In the 18th century Sataniv was Podolia's leading community. In 1756 its dayyanim (religious judges) held a trial of the Frankists. In 1765 there were 1,369 Jews paying the poll tax in Sataniv. The Jews there were involved in international commerce, traveling to fairs in Leipzig, Breslau, and Frankfurt, until the Second Partition of Poland of 1793, when Sataniv was incorporated into Russia.

The Hebrew writer and maskil Isaac Satanow lived in Sataniv, and was active there in the latter half of the 18th century. He, Menachem Mendel Lefin, and Alexander b. Ẓevi Margaliot, all of whom also lived in the town, were among the pioneers of the Haskalah movement. From the end of the 18th century and during the 19th, Sataniv was an important center of Hasidism.

Until 1862 the Jewish settlement there was restricted by the authorities, because of Sataniv's closeness to the Austrian border. The Jewish population was 2,848, 64% of the total, in 1897. In 1919, Jews in Sataniv underwent pogroms by Ukrainian nationalists. In 1926 Satanov probably had 2,359 Jews, then declining to 1,516, or 40% of the total population. A rural Jewish council existed in the Soviet period.
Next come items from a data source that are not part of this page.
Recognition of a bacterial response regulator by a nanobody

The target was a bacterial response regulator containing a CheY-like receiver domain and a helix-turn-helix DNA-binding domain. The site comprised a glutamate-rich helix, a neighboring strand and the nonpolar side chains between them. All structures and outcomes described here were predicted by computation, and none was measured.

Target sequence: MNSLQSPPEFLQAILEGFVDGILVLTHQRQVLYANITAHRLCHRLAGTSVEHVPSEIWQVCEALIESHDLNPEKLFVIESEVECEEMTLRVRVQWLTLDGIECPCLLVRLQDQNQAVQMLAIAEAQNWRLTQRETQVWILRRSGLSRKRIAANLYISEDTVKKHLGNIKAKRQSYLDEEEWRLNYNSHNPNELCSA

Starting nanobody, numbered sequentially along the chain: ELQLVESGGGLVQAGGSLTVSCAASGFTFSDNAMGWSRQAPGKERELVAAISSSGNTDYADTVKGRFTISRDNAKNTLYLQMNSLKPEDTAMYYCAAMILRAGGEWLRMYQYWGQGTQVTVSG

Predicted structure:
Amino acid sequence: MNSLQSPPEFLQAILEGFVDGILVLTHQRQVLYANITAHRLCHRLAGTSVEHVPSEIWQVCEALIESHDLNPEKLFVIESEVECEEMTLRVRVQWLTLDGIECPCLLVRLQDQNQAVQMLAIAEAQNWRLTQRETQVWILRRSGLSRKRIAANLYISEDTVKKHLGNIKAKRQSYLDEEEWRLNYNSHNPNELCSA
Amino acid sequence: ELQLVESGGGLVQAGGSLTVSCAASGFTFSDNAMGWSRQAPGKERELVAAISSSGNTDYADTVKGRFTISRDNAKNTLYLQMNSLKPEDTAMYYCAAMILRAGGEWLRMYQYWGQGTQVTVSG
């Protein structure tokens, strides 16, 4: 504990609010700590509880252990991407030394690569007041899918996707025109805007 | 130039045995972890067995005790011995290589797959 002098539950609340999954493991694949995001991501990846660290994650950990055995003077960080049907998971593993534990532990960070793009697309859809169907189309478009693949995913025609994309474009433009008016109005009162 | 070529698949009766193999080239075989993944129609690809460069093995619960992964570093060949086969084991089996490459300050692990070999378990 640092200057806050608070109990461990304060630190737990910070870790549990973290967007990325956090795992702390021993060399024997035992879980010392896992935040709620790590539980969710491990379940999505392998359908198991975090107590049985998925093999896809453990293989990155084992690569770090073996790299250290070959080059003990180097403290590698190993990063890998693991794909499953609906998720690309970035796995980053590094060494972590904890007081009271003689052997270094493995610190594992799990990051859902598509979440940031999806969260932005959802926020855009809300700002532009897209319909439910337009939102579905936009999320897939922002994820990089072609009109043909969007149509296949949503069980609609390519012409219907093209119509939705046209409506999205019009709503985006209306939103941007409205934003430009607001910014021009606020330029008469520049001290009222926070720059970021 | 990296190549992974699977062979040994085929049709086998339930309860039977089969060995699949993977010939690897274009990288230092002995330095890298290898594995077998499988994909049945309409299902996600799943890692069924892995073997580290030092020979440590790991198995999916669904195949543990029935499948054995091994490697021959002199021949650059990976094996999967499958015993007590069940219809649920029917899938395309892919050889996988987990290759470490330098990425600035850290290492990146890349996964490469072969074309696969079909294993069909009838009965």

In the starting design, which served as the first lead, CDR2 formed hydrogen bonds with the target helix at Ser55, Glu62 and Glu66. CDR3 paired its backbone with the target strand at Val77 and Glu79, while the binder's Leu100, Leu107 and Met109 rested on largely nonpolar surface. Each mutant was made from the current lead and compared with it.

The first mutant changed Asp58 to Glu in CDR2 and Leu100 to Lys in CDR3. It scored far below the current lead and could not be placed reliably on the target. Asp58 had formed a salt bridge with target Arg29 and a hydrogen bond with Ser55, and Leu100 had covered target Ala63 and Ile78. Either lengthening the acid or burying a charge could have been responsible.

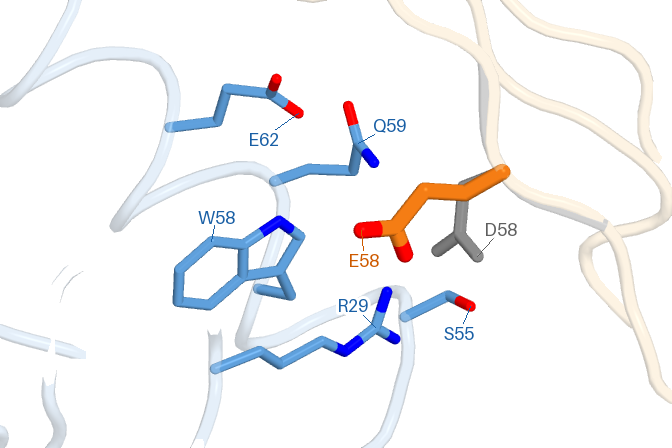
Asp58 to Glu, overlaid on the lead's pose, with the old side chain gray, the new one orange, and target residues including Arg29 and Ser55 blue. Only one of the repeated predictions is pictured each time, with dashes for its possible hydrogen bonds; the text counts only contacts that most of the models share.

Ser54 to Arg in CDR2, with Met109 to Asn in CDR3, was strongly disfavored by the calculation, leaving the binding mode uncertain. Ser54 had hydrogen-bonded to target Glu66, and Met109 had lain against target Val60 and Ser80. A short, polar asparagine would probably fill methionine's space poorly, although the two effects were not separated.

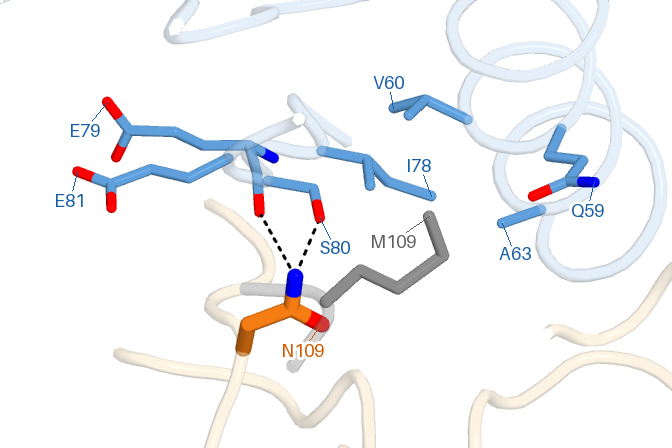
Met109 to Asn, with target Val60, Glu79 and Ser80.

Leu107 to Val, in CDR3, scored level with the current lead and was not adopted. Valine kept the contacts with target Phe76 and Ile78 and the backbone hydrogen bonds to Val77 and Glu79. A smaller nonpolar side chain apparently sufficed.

On 6 July 1941 the Germans entered Sataniv, and on 14 [15(?)] May 1942 Ukrainian police locked 286 Jews into two cellars, letting them suffocate. (The remains of the 286 victims were found on 27 July 2020). Throughout 1942, 210 Jews were shot. The Germans murdered 800 people according to official numbers, most of them Jews.

===2020 onwards===
Until 18 July 2020, Sataniv belonged to Horodok Raion. The raion was abolished in July 2020 as part of the administrative reform of Ukraine, which reduced the number of raions of Khmelnytskyi Oblast to three. The area of Horodok Raion was merged into Khmelnytskyi Raion.

Until 26 January 2024, Sataniv was designated urban-type settlement. On this day, a new law entered into force which abolished this status, and Sataniv became a rural settlement.